What needs to be done: Beginning with the opening line of the entries, return every line through the one containing "## Gln15Thr", both included, and nothing else. Omit pictures.

Raw data:

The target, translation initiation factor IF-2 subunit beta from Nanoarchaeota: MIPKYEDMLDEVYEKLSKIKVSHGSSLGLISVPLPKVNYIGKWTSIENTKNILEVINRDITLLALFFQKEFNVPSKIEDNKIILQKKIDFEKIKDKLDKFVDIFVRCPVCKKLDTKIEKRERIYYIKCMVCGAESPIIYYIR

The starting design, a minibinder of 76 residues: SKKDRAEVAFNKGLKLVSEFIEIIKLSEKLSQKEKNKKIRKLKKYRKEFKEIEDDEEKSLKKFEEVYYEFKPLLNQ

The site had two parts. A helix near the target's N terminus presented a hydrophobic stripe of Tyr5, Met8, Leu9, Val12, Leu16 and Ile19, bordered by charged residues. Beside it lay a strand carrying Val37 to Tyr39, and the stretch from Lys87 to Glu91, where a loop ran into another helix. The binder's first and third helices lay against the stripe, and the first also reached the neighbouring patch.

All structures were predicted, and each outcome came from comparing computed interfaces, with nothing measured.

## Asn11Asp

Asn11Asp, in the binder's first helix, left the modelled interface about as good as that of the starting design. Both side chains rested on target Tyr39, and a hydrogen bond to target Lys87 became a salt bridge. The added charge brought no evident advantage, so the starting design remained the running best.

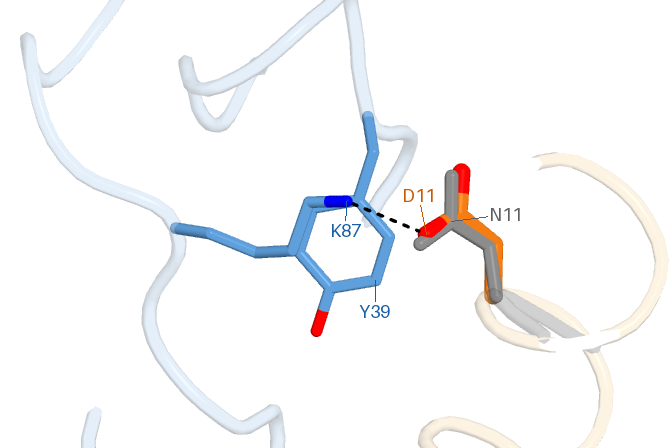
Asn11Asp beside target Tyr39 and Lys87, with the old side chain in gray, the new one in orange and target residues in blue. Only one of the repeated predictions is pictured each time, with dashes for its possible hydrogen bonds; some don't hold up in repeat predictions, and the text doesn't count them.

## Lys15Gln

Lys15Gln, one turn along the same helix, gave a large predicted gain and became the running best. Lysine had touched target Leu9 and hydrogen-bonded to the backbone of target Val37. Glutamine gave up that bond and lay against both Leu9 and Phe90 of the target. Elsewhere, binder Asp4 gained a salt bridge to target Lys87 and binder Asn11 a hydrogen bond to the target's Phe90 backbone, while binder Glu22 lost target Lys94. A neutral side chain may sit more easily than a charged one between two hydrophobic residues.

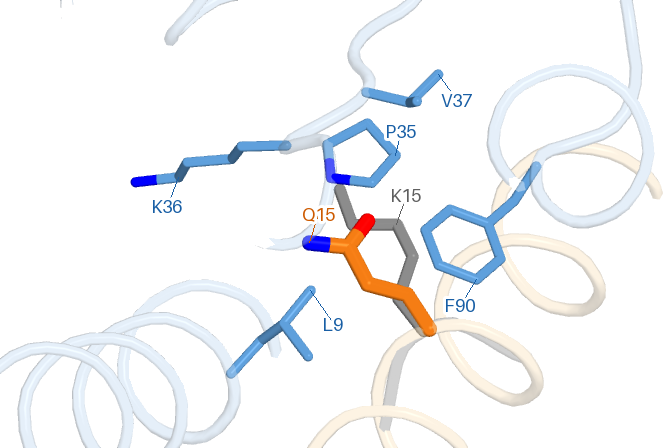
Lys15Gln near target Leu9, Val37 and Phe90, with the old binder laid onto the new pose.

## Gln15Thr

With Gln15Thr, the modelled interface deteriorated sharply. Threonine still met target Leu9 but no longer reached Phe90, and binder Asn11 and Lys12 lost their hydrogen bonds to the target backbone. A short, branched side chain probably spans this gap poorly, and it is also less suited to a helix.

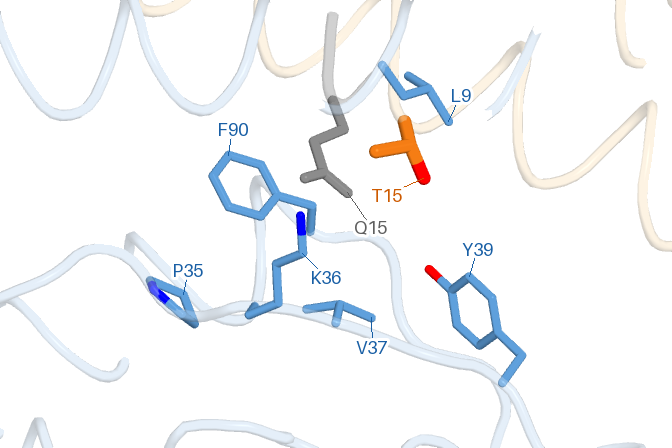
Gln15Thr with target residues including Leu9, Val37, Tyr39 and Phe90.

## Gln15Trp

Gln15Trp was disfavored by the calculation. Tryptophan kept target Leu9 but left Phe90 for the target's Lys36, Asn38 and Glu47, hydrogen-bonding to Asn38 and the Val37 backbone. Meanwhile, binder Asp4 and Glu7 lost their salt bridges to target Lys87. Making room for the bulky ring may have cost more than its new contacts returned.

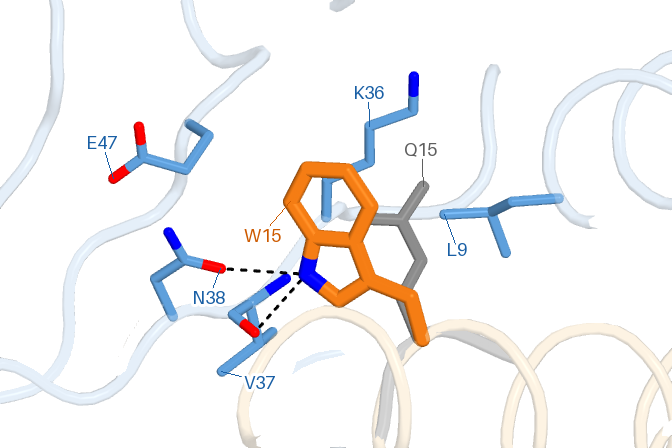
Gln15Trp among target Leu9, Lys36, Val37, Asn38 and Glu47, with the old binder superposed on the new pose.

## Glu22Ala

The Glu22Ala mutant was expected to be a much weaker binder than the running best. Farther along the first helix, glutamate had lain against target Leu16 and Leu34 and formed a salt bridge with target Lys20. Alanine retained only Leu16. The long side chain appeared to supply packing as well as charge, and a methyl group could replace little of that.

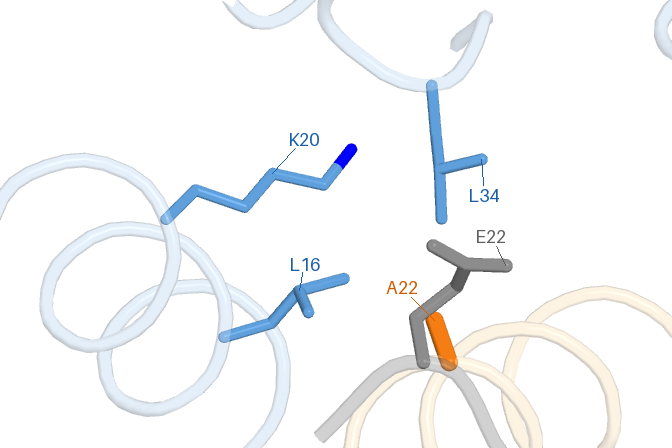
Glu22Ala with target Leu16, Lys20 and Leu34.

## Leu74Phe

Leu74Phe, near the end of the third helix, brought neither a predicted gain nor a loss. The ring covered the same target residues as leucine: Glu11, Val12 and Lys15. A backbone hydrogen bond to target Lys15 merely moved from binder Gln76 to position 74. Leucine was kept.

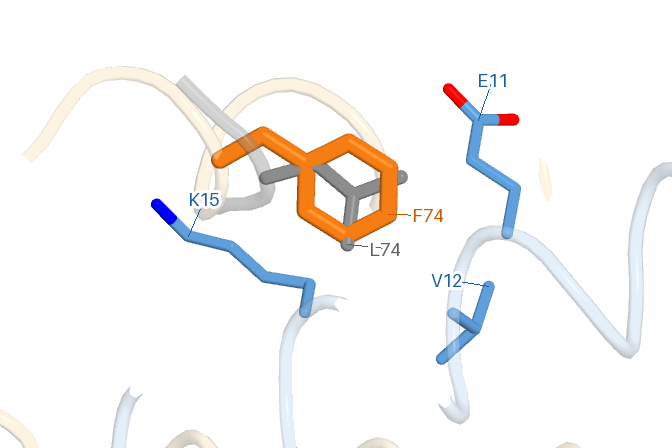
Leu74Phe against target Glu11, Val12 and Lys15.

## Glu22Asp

Solution for this exercise:
The target, translation initiation factor IF-2 subunit beta from Nanoarchaeota: MIPKYEDMLDEVYEKLSKIKVSHGSSLGLISVPLPKVNYIGKWTSIENTKNILEVINRDITLLALFFQKEFNVPSKIEDNKIILQKKIDFEKIKDKLDKFVDIFVRCPVCKKLDTKIEKRERIYYIKCMVCGAESPIIYYIR

The starting design, a minibinder of 76 residues: SKKDRAEVAFNKGLKLVSEFIEIIKLSEKLSQKEKNKKIRKLKKYRKEFKEIEDDEEKSLKKFEEVYYEFKPLLNQ

The site had two parts. A helix near the target's N terminus presented a hydrophobic stripe of Tyr5, Met8, Leu9, Val12, Leu16 and Ile19, bordered by charged residues. Beside it lay a strand carrying Val37 to Tyr39, and the stretch from Lys87 to Glu91, where a loop ran into another helix. The binder's first and third helices lay against the stripe, and the first also reached the neighbouring patch.

All structures were predicted, and each outcome came from comparing computed interfaces, with nothing measured.

## Asn11Asp

Asn11Asp, in the binder's first helix, left the modelled interface about as good as that of the starting design. Both side chains rested on target Tyr39, and a hydrogen bond to target Lys87 became a salt bridge. The added charge brought no evident advantage, so the starting design remained the running best.

Asn11Asp beside target Tyr39 and Lys87, with the old side chain in gray, the new one in orange and target residues in blue. Only one of the repeated predictions is pictured each time, with dashes for its possible hydrogen bonds; some don't hold up in repeat predictions, and the text doesn't count them.

## Lys15Gln

Lys15Gln, one turn along the same helix, gave a large predicted gain and became the running best. Lysine had touched target Leu9 and hydrogen-bonded to the backbone of target Val37. Glutamine gave up that bond and lay against both Leu9 and Phe90 of the target. Elsewhere, binder Asp4 gained a salt bridge to target Lys87 and binder Asn11 a hydrogen bond to the target's Phe90 backbone, while binder Glu22 lost target Lys94. A neutral side chain may sit more easily than a charged one between two hydrophobic residues.

Lys15Gln near target Leu9, Val37 and Phe90, with the old binder laid onto the new pose.

## Gln15Thr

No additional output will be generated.